2120 Nackte Wand
Ich sitze da und starre auf eine nackte Wand. Eine Gitarre,
die ebenfalls auf der kleinen Sitzbank gestanden ist, habe ich hinunter
gestellt, nicht, weil für uns zwei nicht genug Platz gewesen wäre, sondern weil
mich ihr Körper so nahe nervös gemacht hat (Ja nichts angreifen! Ja nichts
umstoßen!
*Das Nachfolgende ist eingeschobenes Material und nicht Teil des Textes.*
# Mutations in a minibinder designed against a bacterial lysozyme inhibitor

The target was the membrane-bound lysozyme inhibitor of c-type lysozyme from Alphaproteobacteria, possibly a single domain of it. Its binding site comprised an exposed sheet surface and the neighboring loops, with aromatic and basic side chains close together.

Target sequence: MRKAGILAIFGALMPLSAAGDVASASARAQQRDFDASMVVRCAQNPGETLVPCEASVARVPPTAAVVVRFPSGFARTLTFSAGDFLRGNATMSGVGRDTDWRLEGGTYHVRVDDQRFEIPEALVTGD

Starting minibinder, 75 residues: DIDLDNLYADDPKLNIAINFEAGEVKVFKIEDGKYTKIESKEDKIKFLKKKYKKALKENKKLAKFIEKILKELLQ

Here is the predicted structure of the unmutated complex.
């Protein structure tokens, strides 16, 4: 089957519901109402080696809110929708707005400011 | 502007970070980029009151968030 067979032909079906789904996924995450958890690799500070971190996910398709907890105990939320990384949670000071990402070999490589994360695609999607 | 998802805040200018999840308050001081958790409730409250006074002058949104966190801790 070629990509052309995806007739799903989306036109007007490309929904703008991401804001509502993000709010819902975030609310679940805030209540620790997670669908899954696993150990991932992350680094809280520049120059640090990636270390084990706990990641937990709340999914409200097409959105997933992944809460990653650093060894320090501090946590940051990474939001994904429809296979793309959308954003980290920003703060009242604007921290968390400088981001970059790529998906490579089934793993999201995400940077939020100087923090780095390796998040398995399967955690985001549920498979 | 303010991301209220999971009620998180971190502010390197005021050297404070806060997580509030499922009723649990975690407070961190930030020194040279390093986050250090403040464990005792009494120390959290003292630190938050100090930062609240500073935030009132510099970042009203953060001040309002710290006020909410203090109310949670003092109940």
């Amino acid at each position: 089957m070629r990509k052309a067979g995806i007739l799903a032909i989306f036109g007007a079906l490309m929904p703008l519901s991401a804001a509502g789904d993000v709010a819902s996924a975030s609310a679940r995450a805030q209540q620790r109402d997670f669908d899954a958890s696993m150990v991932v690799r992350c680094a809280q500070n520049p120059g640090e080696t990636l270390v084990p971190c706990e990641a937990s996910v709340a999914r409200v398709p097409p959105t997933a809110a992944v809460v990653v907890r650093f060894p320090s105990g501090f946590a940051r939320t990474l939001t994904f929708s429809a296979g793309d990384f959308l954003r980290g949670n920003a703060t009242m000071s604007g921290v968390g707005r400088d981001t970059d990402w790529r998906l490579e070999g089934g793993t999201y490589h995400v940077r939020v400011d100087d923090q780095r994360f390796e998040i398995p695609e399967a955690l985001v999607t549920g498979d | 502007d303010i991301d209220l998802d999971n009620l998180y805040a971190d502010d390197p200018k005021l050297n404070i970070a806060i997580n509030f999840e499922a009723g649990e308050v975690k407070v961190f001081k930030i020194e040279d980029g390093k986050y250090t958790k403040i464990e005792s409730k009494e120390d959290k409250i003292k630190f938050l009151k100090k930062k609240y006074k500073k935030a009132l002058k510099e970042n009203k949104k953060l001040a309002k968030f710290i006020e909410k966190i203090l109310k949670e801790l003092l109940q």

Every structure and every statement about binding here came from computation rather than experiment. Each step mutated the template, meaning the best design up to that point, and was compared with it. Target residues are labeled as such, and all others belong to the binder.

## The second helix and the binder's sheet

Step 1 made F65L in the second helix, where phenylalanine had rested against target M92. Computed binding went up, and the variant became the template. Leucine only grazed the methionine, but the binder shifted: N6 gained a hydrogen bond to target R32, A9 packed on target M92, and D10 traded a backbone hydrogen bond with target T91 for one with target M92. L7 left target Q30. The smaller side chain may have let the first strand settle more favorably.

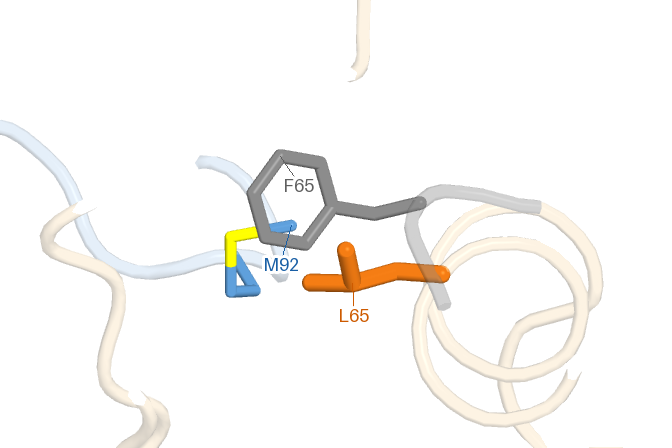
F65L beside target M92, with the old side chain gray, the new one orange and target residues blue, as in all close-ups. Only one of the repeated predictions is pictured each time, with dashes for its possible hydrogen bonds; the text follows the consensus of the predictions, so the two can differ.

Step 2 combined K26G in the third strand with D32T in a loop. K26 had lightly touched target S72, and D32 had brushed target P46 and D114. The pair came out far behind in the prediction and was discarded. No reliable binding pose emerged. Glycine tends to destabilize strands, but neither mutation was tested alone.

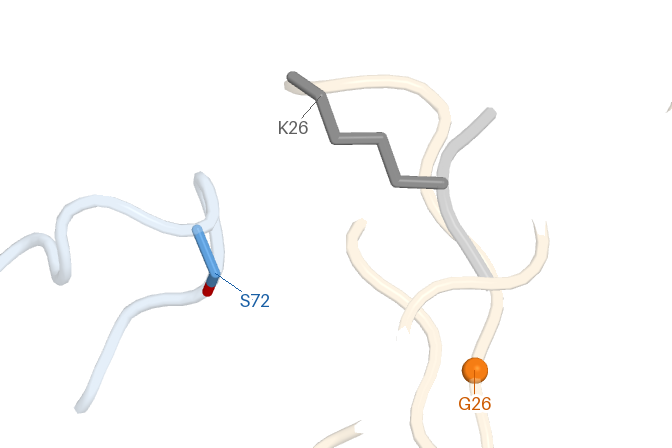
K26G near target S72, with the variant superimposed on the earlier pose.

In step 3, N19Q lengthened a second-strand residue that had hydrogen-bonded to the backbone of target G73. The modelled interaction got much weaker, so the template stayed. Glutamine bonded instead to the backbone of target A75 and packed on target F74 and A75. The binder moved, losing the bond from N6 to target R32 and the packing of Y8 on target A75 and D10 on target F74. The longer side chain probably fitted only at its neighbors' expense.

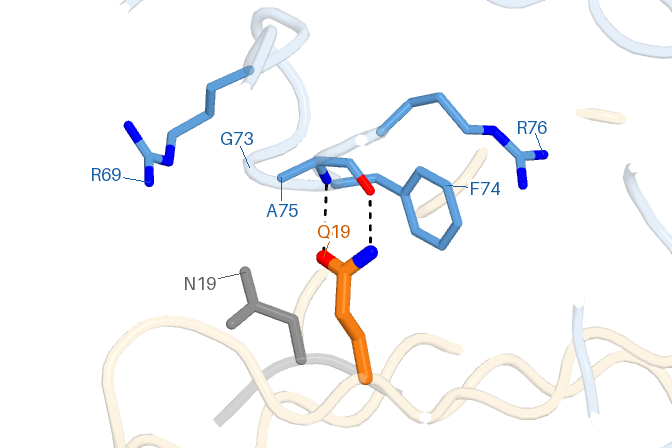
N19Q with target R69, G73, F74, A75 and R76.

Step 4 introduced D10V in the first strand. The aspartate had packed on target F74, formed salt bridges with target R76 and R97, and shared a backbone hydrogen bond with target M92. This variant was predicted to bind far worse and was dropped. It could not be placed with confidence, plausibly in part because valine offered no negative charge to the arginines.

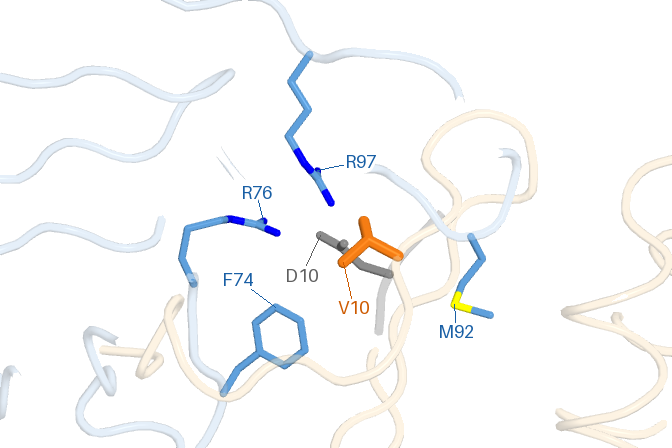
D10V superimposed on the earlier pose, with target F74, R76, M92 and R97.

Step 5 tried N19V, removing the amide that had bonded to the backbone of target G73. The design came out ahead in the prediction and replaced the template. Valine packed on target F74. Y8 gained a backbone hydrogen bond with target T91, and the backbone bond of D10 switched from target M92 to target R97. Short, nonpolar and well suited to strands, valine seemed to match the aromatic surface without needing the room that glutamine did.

Mach das nicht kaputt!).
Nackt heißt unbekleidet, unverstellt, zu sehen gibt es
genug: eine Steckdose, ein fester Hacken für eine Hängematte, einige Schrunden
und Lebensspuren, einen geronnenen Farbrinner, kleine Sprünge, diverse Schatten
und Unebenheiten, sogar leichte flache Wellen macht diese Wand. Es dämmert
schon, darum weiß ich es nicht genau, ob ich mir das bloß einbilde.
Es ist ein quadratisches Wandstück, von den Stehern und der
Bodenfläche des Hochbettes über mir begrenzt. Under the Bridge sozusagen. Von
der offenen Tür rechts kommt eine Lichtbahn herein, verliert sich mitten im
Zimmer und macht links an der Innenwand der Außenmauer einen scharfen Schatten fürs Piano.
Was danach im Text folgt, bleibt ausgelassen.